I sold my startup. Here are seven things I’d do again

sold my startup

Sarah Pearce and Luxury Escapes CEO Adam Schwab. Source: supplied

Selling my business Travelshoot to Luxury Escapes last year was the apex of a long business journey.

Like many founders, my story is one of notable highs and sweeping lows, but I’ve gathered some valuable learnings along the way.

Here are the seven things I’d do again if I was to create another business from scratch.

Seven things I’d do again

  1. Skin in the game

    Early on in my startup journey, when I had a unique, two-sided marketplace in its infancy, an advisor asked me how I’d feel if a competitor came along, raised a few million, built the same product as me, and secured the partner contracts I was chasing because they had the cash to move more quickly. At the time I was anti-investment and boot-strapping out of fear of sharing control or reporting to a board — but the advice landed.
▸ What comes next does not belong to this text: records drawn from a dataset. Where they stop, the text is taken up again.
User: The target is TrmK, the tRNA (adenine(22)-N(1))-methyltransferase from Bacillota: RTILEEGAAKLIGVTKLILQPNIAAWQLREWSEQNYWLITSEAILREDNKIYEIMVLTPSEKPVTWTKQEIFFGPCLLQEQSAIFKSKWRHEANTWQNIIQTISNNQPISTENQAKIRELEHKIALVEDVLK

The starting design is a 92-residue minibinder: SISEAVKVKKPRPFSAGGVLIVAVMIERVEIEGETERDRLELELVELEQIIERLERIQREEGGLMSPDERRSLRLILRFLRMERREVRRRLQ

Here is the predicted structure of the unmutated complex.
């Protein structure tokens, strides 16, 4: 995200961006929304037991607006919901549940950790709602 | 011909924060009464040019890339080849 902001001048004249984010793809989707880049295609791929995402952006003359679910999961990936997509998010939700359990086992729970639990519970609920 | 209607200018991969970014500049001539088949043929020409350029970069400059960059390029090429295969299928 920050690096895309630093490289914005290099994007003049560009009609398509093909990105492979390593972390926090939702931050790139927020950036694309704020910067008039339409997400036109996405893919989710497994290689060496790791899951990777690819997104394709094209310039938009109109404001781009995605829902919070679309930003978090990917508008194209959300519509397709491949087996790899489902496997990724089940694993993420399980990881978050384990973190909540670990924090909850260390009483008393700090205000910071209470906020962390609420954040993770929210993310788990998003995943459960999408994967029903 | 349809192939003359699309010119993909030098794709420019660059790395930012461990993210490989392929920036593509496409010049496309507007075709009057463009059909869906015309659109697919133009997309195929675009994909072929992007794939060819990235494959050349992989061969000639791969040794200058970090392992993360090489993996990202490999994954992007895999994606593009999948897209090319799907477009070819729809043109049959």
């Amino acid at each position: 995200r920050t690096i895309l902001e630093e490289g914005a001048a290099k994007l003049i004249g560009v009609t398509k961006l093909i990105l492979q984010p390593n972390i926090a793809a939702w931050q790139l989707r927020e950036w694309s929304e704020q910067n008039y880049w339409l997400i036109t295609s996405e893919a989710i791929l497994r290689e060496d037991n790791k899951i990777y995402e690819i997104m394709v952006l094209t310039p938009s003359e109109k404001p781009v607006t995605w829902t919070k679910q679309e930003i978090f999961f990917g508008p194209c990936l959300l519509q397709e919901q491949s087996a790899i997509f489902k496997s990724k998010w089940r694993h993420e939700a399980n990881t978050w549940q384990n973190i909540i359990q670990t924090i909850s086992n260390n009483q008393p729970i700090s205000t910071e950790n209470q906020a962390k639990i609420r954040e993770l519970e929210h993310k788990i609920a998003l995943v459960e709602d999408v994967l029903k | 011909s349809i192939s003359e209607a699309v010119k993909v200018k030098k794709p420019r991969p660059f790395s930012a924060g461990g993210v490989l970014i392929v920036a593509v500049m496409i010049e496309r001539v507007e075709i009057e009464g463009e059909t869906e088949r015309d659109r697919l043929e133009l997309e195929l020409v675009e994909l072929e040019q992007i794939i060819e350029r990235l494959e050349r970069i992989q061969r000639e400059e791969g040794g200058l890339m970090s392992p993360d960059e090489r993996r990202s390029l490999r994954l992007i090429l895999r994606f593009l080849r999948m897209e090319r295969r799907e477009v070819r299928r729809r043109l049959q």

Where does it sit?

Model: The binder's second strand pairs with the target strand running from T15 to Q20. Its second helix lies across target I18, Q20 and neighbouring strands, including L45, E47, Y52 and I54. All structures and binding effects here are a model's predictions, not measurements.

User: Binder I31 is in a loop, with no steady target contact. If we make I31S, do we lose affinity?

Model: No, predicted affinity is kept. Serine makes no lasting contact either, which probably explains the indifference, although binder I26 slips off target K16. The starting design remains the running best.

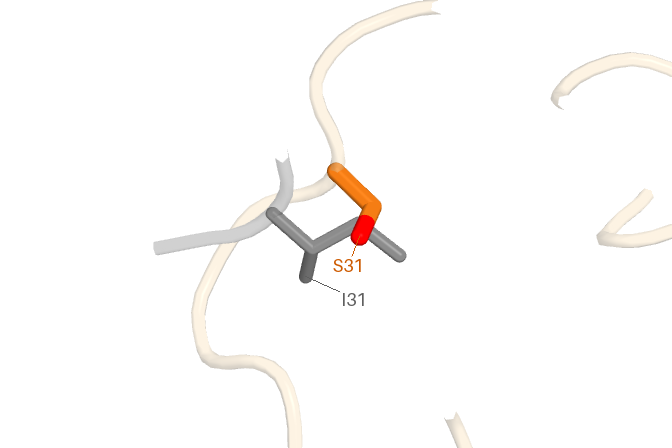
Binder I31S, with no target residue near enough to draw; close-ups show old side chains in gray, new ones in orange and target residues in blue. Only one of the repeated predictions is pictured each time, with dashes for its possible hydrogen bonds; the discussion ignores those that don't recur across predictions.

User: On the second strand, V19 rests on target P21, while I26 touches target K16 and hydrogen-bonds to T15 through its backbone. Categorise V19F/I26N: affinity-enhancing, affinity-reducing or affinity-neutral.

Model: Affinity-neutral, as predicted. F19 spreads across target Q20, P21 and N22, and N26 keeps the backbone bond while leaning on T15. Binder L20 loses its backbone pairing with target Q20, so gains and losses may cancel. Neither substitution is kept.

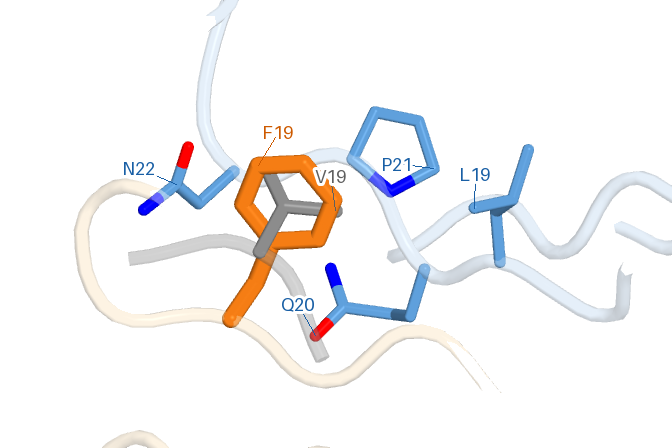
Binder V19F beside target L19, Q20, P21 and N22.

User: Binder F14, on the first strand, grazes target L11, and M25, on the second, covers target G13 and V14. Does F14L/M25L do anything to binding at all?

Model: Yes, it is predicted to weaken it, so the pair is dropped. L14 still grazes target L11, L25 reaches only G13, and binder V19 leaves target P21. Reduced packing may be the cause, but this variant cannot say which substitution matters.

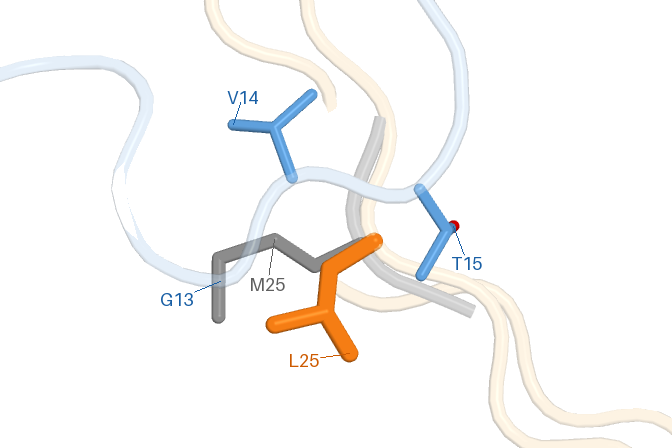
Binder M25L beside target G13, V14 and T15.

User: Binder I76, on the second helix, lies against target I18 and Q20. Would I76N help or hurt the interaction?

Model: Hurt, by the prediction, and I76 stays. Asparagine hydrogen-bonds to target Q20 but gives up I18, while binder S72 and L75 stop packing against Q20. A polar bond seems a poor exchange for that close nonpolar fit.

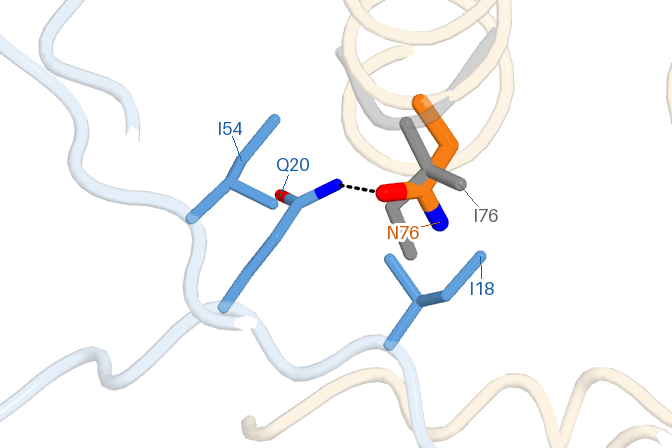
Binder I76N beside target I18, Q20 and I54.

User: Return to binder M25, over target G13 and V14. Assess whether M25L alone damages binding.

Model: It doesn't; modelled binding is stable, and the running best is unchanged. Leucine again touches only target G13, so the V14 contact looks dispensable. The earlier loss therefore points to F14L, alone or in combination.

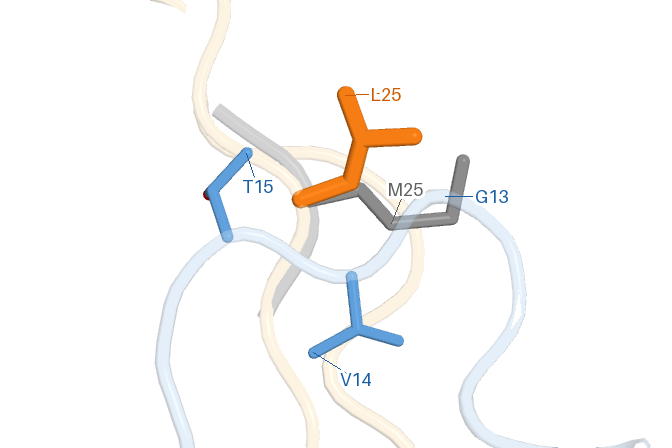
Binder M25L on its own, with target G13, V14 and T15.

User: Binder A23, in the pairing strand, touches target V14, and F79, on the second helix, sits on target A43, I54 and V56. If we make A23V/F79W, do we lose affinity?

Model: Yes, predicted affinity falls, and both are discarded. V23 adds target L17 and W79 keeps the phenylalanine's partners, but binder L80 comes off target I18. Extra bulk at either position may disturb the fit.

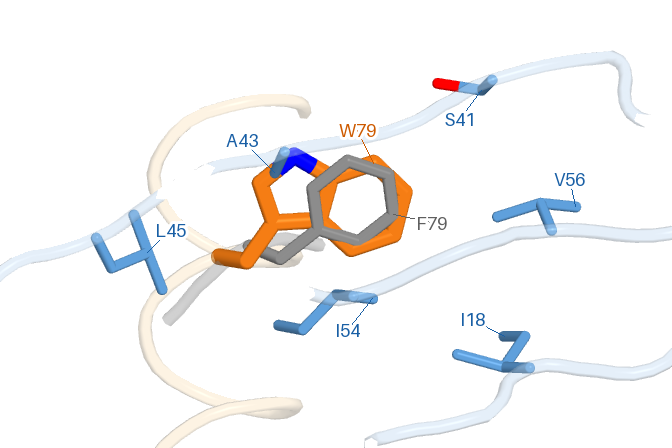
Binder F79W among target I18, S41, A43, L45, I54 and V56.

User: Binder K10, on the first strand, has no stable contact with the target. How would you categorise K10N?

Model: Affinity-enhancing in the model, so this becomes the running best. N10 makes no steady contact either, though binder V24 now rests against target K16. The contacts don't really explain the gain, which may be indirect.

    I had proof that $100,000 of my own savings had gone into developing the tech and covering the initial costs, and this helped me to secure an investor. Self-financing my startup gave me proof of funding and showed I was committed to making my business a success.

  2. Establish a support network

    I worked endless hours in the early days of my business. When my two kids were born, I returned to work after eight and two weeks, and things quickly became very complex as I was overcome with guilt from being torn between competing demands.

    A support plan made it feasible for me to work while I started a family. I thought carefully about who I hired first because that person’s potential to provide a support system was just as valuable to me as their role in the business. If I went through the same process again, I’d add someone to my advisory network who was at the same stage of life as me and could relate to the particular challenges of my situation for an extra boost of motivation.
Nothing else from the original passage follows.